*Given entries*.
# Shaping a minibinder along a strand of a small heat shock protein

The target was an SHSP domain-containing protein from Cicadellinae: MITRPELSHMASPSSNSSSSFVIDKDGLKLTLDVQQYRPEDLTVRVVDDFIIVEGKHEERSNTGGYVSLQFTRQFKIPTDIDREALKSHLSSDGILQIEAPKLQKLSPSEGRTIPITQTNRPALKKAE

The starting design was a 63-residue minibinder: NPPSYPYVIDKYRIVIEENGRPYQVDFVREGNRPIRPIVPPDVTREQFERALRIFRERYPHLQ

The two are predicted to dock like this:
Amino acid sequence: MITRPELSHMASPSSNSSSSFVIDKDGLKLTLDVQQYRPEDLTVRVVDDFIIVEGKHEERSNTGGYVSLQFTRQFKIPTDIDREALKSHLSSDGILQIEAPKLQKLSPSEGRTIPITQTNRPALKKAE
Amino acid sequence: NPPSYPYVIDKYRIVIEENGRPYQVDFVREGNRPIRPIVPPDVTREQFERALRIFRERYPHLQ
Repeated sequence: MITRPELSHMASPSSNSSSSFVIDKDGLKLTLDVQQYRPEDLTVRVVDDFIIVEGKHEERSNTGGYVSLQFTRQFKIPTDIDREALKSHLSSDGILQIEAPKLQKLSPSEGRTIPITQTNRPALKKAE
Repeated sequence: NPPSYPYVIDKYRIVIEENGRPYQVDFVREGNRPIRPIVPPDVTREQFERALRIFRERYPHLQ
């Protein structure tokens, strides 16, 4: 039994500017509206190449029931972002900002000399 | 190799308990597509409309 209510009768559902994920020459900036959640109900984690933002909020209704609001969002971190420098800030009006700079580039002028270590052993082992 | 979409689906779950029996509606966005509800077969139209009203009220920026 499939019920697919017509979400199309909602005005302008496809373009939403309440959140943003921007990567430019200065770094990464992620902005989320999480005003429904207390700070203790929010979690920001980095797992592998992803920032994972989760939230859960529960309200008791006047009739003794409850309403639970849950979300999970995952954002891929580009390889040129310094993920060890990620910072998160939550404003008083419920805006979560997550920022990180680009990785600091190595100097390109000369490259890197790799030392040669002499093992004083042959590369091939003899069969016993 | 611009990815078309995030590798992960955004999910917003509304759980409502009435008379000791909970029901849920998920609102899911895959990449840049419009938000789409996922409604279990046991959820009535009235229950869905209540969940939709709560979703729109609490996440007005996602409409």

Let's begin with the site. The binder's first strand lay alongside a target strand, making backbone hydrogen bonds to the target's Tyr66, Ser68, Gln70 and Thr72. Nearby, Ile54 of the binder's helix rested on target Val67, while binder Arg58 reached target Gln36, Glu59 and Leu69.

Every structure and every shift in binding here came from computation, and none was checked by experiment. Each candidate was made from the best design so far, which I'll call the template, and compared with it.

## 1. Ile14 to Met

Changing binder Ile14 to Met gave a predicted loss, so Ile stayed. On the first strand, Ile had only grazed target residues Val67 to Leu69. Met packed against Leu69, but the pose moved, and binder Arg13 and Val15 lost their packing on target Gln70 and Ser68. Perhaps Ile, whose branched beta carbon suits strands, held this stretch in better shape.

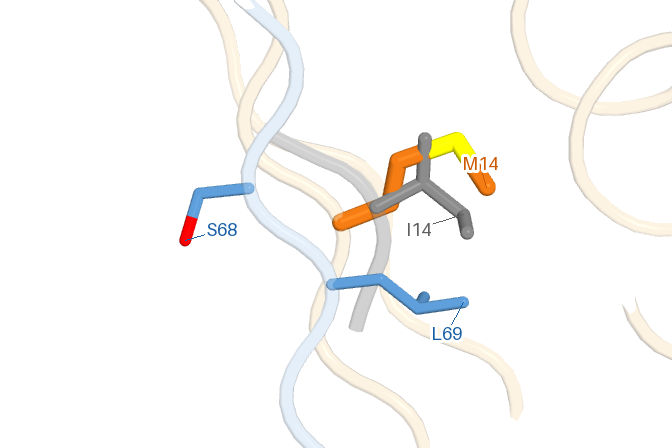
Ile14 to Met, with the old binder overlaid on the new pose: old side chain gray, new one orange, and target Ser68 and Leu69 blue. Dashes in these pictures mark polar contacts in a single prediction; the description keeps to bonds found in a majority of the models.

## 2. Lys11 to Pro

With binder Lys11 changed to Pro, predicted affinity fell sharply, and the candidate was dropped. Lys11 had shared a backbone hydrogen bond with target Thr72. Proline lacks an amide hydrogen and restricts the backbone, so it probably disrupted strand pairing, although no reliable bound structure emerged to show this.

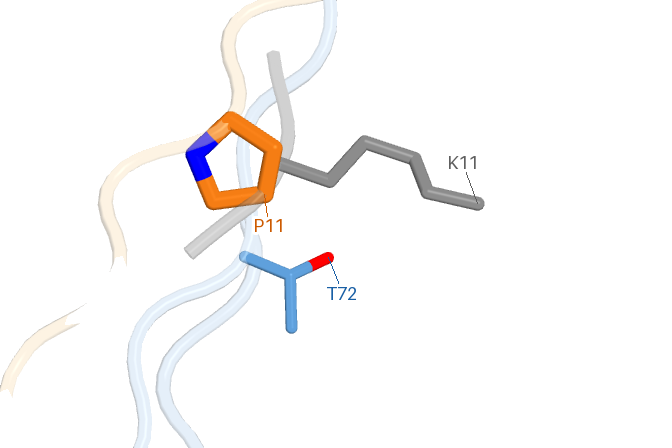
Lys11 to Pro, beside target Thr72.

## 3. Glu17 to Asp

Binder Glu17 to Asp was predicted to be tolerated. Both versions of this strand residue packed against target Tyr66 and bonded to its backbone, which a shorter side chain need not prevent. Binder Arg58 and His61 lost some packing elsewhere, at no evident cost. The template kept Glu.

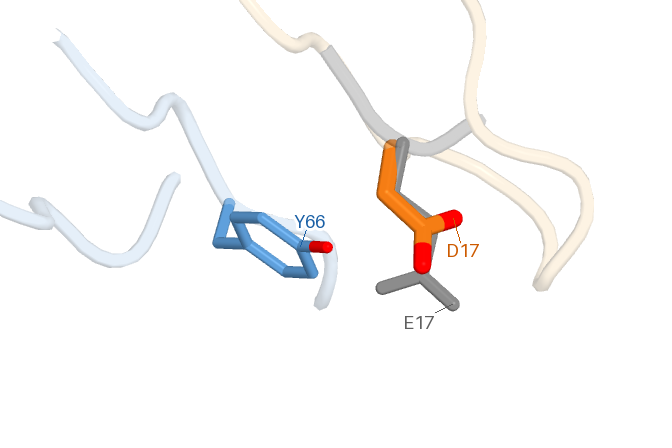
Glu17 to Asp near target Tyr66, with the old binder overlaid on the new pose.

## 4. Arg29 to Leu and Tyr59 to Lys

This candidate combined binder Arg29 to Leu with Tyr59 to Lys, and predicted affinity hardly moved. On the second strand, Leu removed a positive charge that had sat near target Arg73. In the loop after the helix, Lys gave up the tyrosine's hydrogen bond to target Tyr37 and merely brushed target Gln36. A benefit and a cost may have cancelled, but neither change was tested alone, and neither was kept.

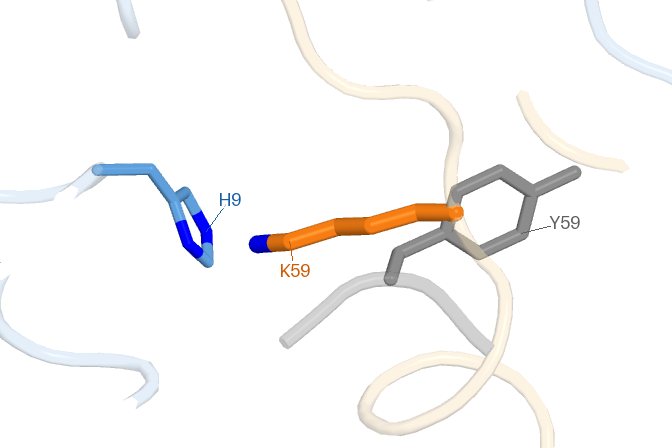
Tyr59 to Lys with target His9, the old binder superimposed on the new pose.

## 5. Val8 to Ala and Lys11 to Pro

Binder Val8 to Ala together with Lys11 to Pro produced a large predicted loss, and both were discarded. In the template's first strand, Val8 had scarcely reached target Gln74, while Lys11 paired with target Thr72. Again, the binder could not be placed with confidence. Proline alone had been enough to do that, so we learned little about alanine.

*Problem details*.
When the word "affinity" turns up on a line of the material above, copy that line.

*Expected answer*.
With binder Lys11 changed to Pro, predicted affinity fell sharply, and the candidate was dropped. Lys11 had shared a backbone hydrogen bond with target Thr72. Proline lacks an amide hydrogen and restricts the backbone, so it probably disrupted strand pairing, although no reliable bound structure emerged to show this.
This candidate combined binder Arg29 to Leu with Tyr59 to Lys, and predicted affinity hardly moved. On the second strand, Leu removed a positive charge that had sat near target Arg73. In the loop after the helix, Lys gave up the tyrosine's hydrogen bond to target Tyr37 and merely brushed target Gln36. A benefit and a cost may have cancelled, but neither change was tested alone, and neither was kept.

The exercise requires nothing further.